The Greenbrier River Trail (GRT), is a linear state park comprising a 77.1-mile (124.1 km) rail trail between North Caldwell and Cass in eastern West Virginia.
The GRT route and its contours were originally engineered by the Chesapeake and Ohio Railway, serving as a passenger and freight line before becoming unviable after the Great Depression. The right of way was gifted to the State of West Virginia in the late 1970s and the former railbed reopened in 1980 as a recreational multi-use trail.
The wheelchair-accessible trail features a hard-packed crushed-limestone surface accommodating hiking, bicycling, ski-touring and horseback-riding. Access is provided at 14 trailheads. The route features 16 primitive campsites (several with three-sided camping shelters) and 50 to 60 picnic tables along its length — and passes next to three state parks and two state forests.
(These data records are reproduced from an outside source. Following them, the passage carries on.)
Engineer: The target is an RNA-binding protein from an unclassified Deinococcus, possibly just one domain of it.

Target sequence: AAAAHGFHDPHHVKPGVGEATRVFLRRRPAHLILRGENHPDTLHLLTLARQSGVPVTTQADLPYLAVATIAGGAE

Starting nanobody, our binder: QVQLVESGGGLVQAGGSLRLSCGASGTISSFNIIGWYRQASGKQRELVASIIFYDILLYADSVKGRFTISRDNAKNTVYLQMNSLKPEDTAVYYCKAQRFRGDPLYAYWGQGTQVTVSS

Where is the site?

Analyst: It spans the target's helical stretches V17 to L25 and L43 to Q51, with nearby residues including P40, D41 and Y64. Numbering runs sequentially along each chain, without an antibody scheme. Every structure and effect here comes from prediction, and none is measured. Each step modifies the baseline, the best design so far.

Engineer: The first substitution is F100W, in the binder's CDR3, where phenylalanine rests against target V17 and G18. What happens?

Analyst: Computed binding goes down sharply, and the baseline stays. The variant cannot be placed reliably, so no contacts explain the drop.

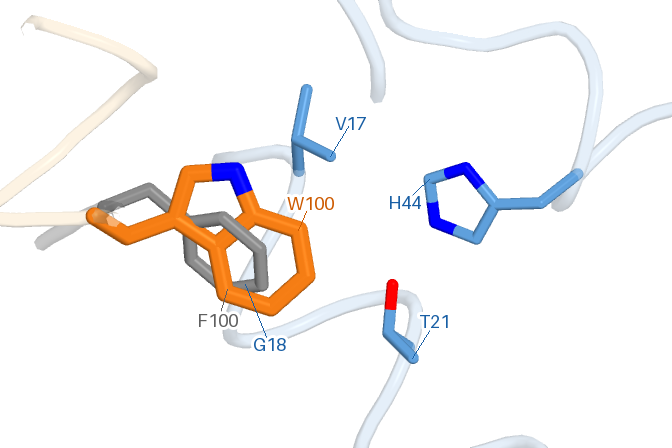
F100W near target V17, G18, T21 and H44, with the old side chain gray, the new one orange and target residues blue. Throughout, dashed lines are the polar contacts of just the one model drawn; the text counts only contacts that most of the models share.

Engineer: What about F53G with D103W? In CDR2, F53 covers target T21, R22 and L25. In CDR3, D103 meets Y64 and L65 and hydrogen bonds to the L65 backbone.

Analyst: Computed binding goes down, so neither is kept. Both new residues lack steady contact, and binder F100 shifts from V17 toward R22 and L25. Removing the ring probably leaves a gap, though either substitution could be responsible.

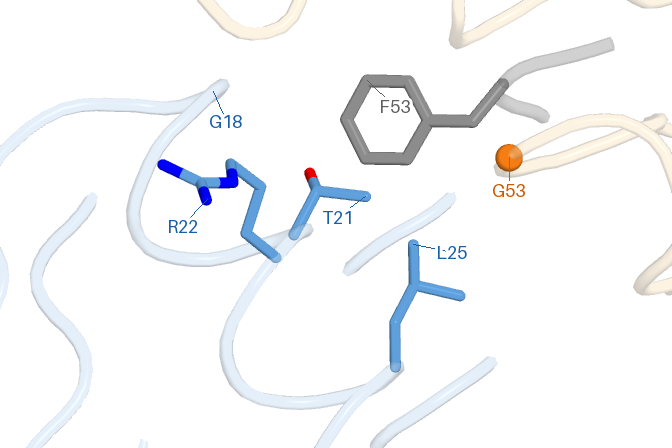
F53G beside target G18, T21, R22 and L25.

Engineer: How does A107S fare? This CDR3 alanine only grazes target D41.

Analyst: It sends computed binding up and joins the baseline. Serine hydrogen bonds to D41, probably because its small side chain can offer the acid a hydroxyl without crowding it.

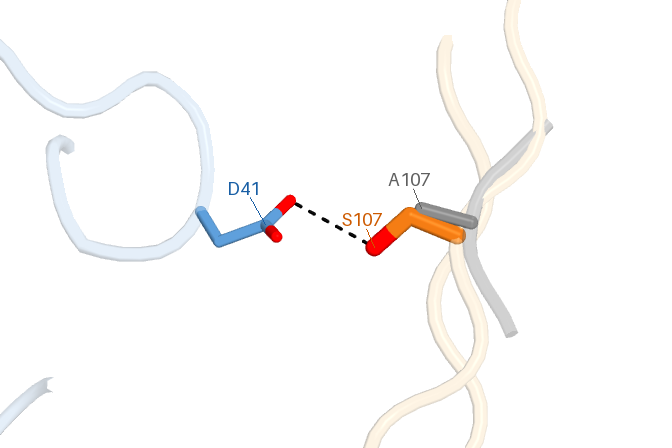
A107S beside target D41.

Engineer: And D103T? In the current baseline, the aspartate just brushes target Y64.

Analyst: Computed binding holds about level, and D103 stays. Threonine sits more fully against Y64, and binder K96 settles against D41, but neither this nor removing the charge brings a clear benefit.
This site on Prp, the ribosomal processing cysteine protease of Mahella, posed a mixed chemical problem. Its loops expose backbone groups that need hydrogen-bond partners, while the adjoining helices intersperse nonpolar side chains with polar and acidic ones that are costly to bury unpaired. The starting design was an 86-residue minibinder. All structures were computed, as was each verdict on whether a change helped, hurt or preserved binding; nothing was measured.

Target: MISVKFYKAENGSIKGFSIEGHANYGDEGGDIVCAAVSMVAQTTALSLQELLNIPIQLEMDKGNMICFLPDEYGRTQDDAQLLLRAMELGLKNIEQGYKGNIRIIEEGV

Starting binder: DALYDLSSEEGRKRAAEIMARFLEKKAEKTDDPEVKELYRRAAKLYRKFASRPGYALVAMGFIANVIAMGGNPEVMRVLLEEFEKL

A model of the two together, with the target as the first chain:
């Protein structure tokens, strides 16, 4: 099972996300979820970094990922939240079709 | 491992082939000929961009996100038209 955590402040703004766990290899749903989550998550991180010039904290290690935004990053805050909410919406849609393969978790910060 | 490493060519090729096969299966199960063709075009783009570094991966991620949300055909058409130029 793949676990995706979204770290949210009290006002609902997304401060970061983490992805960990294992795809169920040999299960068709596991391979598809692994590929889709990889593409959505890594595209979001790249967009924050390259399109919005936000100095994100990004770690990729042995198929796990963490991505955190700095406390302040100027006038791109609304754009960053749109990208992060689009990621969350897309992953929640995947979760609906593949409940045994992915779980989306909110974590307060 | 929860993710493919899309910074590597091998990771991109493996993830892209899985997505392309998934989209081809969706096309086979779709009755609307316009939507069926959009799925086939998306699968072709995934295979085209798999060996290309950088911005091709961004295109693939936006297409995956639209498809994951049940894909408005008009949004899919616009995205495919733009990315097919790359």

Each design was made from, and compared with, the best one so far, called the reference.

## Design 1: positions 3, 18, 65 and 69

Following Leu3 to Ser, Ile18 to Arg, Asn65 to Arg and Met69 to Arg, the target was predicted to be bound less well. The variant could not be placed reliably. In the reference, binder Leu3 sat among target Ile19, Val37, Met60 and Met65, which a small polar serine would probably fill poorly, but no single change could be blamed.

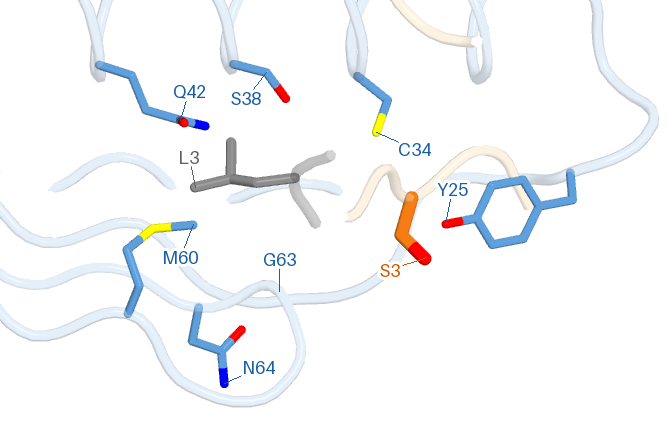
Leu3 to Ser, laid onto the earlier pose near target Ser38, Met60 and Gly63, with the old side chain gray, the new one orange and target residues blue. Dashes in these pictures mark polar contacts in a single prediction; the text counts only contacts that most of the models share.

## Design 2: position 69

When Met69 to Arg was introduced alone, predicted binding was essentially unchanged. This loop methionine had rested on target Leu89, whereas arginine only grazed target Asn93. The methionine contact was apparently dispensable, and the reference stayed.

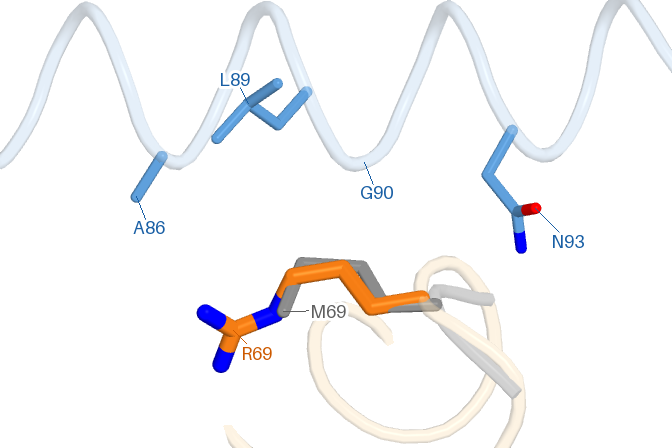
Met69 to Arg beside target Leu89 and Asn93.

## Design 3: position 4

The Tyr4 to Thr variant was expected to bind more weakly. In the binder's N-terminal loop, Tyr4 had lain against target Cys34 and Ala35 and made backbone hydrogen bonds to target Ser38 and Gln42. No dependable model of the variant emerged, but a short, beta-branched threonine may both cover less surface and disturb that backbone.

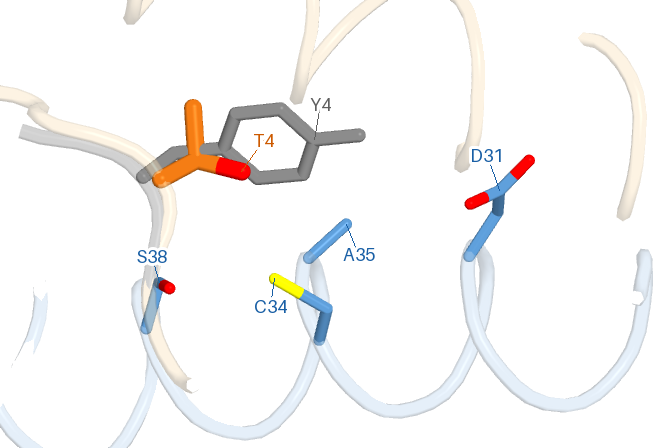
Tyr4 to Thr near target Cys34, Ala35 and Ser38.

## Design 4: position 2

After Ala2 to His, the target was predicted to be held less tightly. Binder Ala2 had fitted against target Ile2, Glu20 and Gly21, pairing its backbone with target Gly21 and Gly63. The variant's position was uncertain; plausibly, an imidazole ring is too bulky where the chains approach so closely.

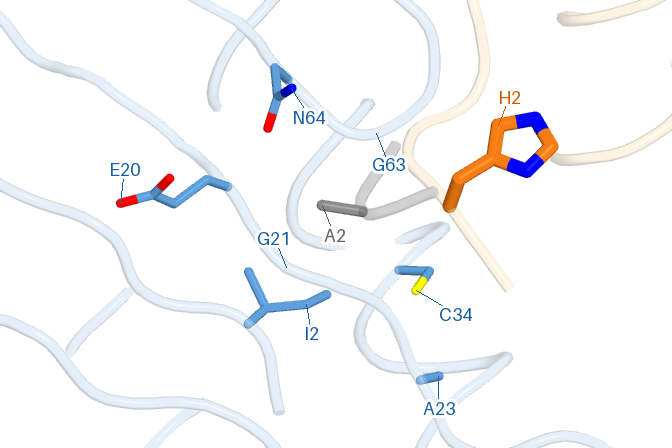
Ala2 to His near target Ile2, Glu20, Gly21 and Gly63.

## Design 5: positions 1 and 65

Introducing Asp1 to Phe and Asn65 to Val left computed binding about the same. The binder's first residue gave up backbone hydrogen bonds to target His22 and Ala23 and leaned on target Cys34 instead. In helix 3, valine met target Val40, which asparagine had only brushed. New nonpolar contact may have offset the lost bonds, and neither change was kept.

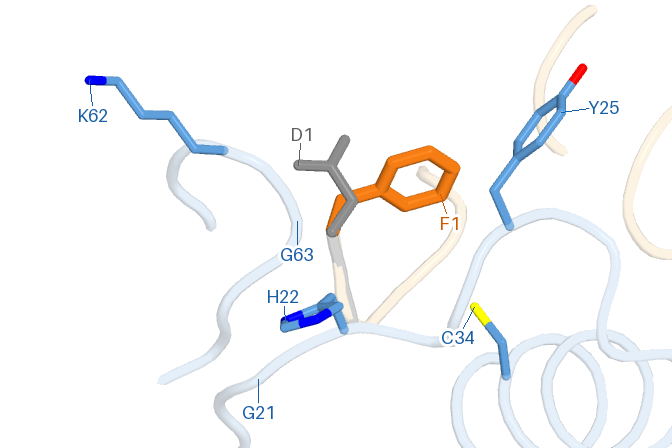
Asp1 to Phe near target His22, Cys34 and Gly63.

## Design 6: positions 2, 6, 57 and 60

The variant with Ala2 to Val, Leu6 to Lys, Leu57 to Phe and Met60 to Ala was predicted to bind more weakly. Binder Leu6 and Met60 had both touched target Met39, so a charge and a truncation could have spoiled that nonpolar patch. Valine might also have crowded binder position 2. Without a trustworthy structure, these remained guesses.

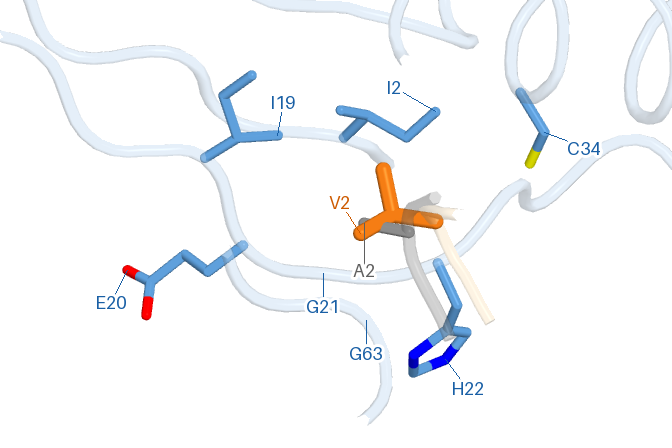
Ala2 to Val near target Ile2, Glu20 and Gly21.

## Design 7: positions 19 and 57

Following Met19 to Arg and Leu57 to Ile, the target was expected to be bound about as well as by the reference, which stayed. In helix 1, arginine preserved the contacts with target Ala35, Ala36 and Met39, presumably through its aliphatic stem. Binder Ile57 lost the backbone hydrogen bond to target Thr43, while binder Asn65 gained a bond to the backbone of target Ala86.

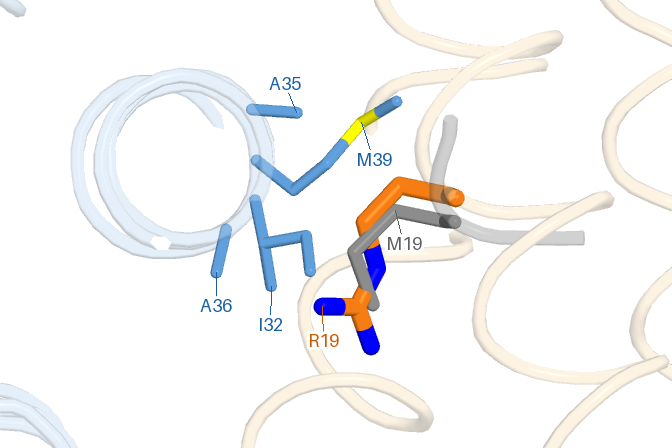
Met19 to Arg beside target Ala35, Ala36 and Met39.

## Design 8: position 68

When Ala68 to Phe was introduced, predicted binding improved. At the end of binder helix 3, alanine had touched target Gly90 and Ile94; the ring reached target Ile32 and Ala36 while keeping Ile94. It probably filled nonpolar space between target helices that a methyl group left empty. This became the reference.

As it follows the Greenbrier River, the trail drops 732 feet (223 m) (north to south) along its route, crossing 35 trestles and traversing two tunnels — Droop Mountain Tunnel with a length of 409 feet (125 m) and Sharps Tunnel with a length of 500 feet (150 m).
In 1999, the GRT was one of 50 trails in the United States designated a Millennium Legacy Trail. In 2012, the trail was elected to the National Rail Trail Hall of Fame and was named by Backpacker magazine as "one of the Top 10 hiking trails in the United States."